Nonetheless, nonprofits need not be deterred. Many have successfully embraced affordable housing development and significantly furthered their missions by forging effective partnerships with full-time investors. Here's a closer examination of four key strategies nonprofits should consider when contemplating involvement in affordable housing development:
Approach with Clarity:
Nonprofits must acknowledge that partnerships in affordable housing come with obligations. This entails meticulously assessing partnership agreements as they take shape, ensuring a comprehensive understanding of all terms before signing. Every stakeholder within the nonprofit should be well-versed in the agreement's nuances, fully comprehending the organization's commitments.
Investors expect clear delineation of how the development will be managed, with specific emphasis on anticipated returns on investment. Nonprofits must maintain focus not only on the social impact but also on the financial outcomes, recognizing the primacy of these expectations for partners to avoid potential setbacks.
Realistic Assessment of Capacities:
Successful ventures in affordable housing necessitate a candid evaluation of a nonprofit's operational capabilities. Organizations must honestly appraise whether they possess the requisite resources and mindset to effectively oversee a venture that essentially operates as a for-profit entity within their structure. While financial institutions often have dedicated departments for aspects like budgeting and tax considerations, nonprofits—typically lacking experience in these domains—are thrust into roles as developers and managers with ultimate property oversight.
Nonprofits must determine if they have the internal capacity, including staff, tools, and expertise, to fulfill the responsibilities of effective property management. This might involve enlisting the services of external property management firms or enhancing the skill sets of internal staff through training in financial procedures.
Cultivate the Right Team:
With a clear understanding of partnership dynamics and organizational strengths and weaknesses, nonprofits can assemble a proficient affordable housing development team. This team typically comprises an experienced CPA, legal counsel, and a general contractor or architect with multifamily housing expertise.
Syndicators play a crucial role in connecting nonprofits with potential investment partners and aiding in the evaluation of various options. Housing consultants offer invaluable guidance, particularly for organizations less experienced in affordable housing development, helping establish initial processes and enhancing overall understanding.

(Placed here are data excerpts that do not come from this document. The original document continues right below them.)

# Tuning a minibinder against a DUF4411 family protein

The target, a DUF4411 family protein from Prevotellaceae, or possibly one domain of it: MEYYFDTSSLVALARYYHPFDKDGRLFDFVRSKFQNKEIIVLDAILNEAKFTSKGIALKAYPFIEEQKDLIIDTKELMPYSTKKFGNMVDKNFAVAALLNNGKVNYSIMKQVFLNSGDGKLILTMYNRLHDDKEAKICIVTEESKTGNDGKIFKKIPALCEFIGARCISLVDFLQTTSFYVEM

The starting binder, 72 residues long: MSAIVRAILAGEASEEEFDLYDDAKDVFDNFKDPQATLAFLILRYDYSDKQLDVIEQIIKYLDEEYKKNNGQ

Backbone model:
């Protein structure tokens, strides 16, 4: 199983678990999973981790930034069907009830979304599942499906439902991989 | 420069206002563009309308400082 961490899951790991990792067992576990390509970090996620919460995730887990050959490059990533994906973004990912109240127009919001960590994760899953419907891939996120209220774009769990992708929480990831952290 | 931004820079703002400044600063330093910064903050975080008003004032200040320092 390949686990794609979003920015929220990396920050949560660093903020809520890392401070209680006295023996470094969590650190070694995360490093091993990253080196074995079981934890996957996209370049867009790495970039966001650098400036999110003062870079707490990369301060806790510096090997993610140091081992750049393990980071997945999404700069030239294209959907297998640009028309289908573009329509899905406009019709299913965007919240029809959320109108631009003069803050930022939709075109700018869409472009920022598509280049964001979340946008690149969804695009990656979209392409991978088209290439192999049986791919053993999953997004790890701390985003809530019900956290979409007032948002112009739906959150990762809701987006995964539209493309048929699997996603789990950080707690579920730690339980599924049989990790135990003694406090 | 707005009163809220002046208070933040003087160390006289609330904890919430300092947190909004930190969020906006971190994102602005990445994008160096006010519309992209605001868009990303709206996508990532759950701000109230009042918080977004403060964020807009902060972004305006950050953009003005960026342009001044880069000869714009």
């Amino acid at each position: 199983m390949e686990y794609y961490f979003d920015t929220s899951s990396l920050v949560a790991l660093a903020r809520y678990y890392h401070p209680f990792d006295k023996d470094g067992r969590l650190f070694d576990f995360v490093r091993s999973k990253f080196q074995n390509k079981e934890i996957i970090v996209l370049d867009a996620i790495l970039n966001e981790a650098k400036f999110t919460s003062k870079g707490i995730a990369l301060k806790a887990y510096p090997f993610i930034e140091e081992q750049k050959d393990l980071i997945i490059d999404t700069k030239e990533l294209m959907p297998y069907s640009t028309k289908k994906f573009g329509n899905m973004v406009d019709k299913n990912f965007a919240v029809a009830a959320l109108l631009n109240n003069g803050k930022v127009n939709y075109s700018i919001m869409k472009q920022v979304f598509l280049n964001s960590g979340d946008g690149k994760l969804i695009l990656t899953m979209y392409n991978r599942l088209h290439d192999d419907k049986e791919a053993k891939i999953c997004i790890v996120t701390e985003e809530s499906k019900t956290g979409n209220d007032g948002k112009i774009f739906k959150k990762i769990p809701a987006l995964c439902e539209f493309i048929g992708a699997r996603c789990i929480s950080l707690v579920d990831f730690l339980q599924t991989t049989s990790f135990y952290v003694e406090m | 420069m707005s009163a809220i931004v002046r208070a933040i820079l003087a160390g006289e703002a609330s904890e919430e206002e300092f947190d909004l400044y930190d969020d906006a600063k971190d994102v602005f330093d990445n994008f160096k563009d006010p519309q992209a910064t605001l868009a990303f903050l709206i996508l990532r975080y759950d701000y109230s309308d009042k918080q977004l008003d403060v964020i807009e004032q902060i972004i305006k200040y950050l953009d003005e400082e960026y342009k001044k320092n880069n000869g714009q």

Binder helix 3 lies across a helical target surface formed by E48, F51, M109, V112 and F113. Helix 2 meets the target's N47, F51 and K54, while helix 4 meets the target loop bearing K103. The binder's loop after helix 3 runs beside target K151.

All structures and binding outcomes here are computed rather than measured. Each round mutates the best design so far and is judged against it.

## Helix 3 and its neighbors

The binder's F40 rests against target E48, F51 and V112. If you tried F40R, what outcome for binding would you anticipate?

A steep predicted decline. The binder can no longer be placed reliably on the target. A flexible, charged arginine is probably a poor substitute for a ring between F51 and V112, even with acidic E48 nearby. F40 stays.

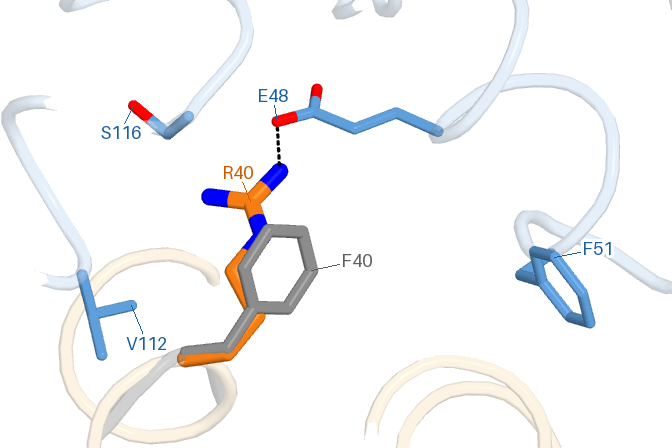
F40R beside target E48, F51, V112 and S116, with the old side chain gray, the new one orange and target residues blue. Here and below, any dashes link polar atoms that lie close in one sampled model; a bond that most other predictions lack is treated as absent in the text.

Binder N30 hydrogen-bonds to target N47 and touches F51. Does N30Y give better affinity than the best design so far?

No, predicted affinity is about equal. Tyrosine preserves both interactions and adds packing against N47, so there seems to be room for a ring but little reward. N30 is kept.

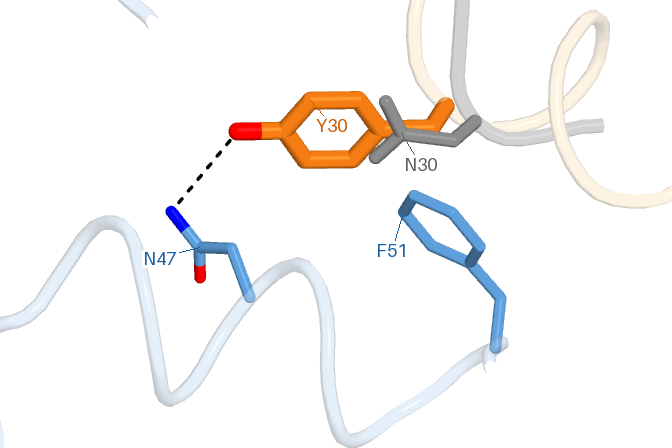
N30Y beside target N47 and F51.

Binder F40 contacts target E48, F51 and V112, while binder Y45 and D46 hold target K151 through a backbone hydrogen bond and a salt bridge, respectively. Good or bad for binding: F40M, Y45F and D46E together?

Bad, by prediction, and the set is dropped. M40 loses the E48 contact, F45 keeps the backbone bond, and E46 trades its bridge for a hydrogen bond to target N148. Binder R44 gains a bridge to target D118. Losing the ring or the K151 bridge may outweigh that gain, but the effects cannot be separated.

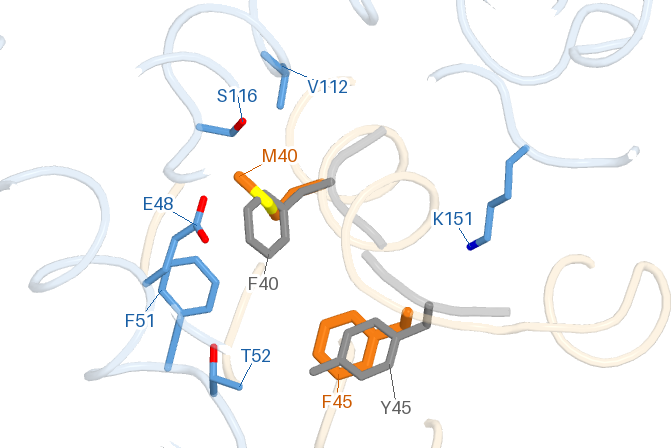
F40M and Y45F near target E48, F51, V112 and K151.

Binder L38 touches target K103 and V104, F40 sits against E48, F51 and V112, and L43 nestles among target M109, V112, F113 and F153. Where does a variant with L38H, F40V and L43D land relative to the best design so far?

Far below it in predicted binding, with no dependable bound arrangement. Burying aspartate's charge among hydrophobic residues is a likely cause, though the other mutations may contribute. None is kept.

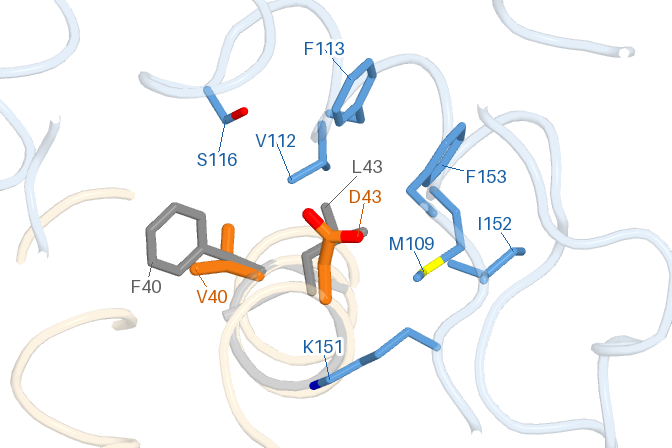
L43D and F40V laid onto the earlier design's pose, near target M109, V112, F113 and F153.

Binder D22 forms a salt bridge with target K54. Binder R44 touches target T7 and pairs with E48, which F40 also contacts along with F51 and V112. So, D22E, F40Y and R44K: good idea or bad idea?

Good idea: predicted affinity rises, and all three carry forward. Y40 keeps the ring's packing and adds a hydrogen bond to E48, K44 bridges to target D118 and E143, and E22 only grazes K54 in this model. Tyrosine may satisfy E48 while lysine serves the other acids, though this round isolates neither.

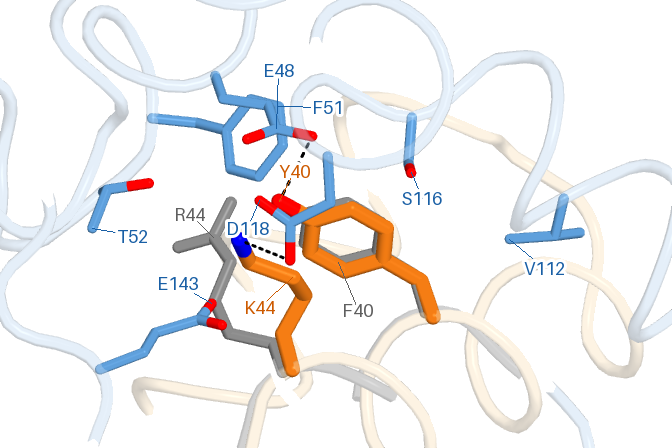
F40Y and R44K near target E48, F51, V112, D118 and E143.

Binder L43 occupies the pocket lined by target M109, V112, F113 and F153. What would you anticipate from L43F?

The importance of forming this team early cannot be overstated. Nonprofits should leverage this expertise during the partnership agreement drafting phase, as team members often phase out post-project initiation. Gaining insights and expertise before this transition is essential.
Anticipate Potential Ramifications:
Effectively navigating the affordable housing landscape involves acknowledging potential deviations from the plan. Failure to meet development milestones outlined in the partnership agreement may necessitate repayment of previously disbursed development fees to investors. In severe cases, the nonprofit's involvement may be called into question.
Nonprofits should not presume leniency from lenders or investors at any stage. Unrealistic expectations or organizational inertia can imperil both the development's future and the nonprofit's standing.
Harnessing the Potential of Scale:
Nonprofits that excel in affordable housing development often find subsequent initiatives progressing more smoothly and efficiently. Establishing robust processes, building internal capabilities, and fostering strong partnerships can transform subsequent ventures into more profitable and successful endeavors. Scaling operations in this manner can confer a substantial organizational advantage.
Taking a Long-Term View:
Nonprofits should adopt a long-term perspective regarding early affordable housing endeavors. Initial challenges and potential stumbling blocks should be viewed as valuable learning experiences rather than sources of discouragement. The outcome will be more prosperous developments that fortify a nonprofit's financial stability and advance its social mission.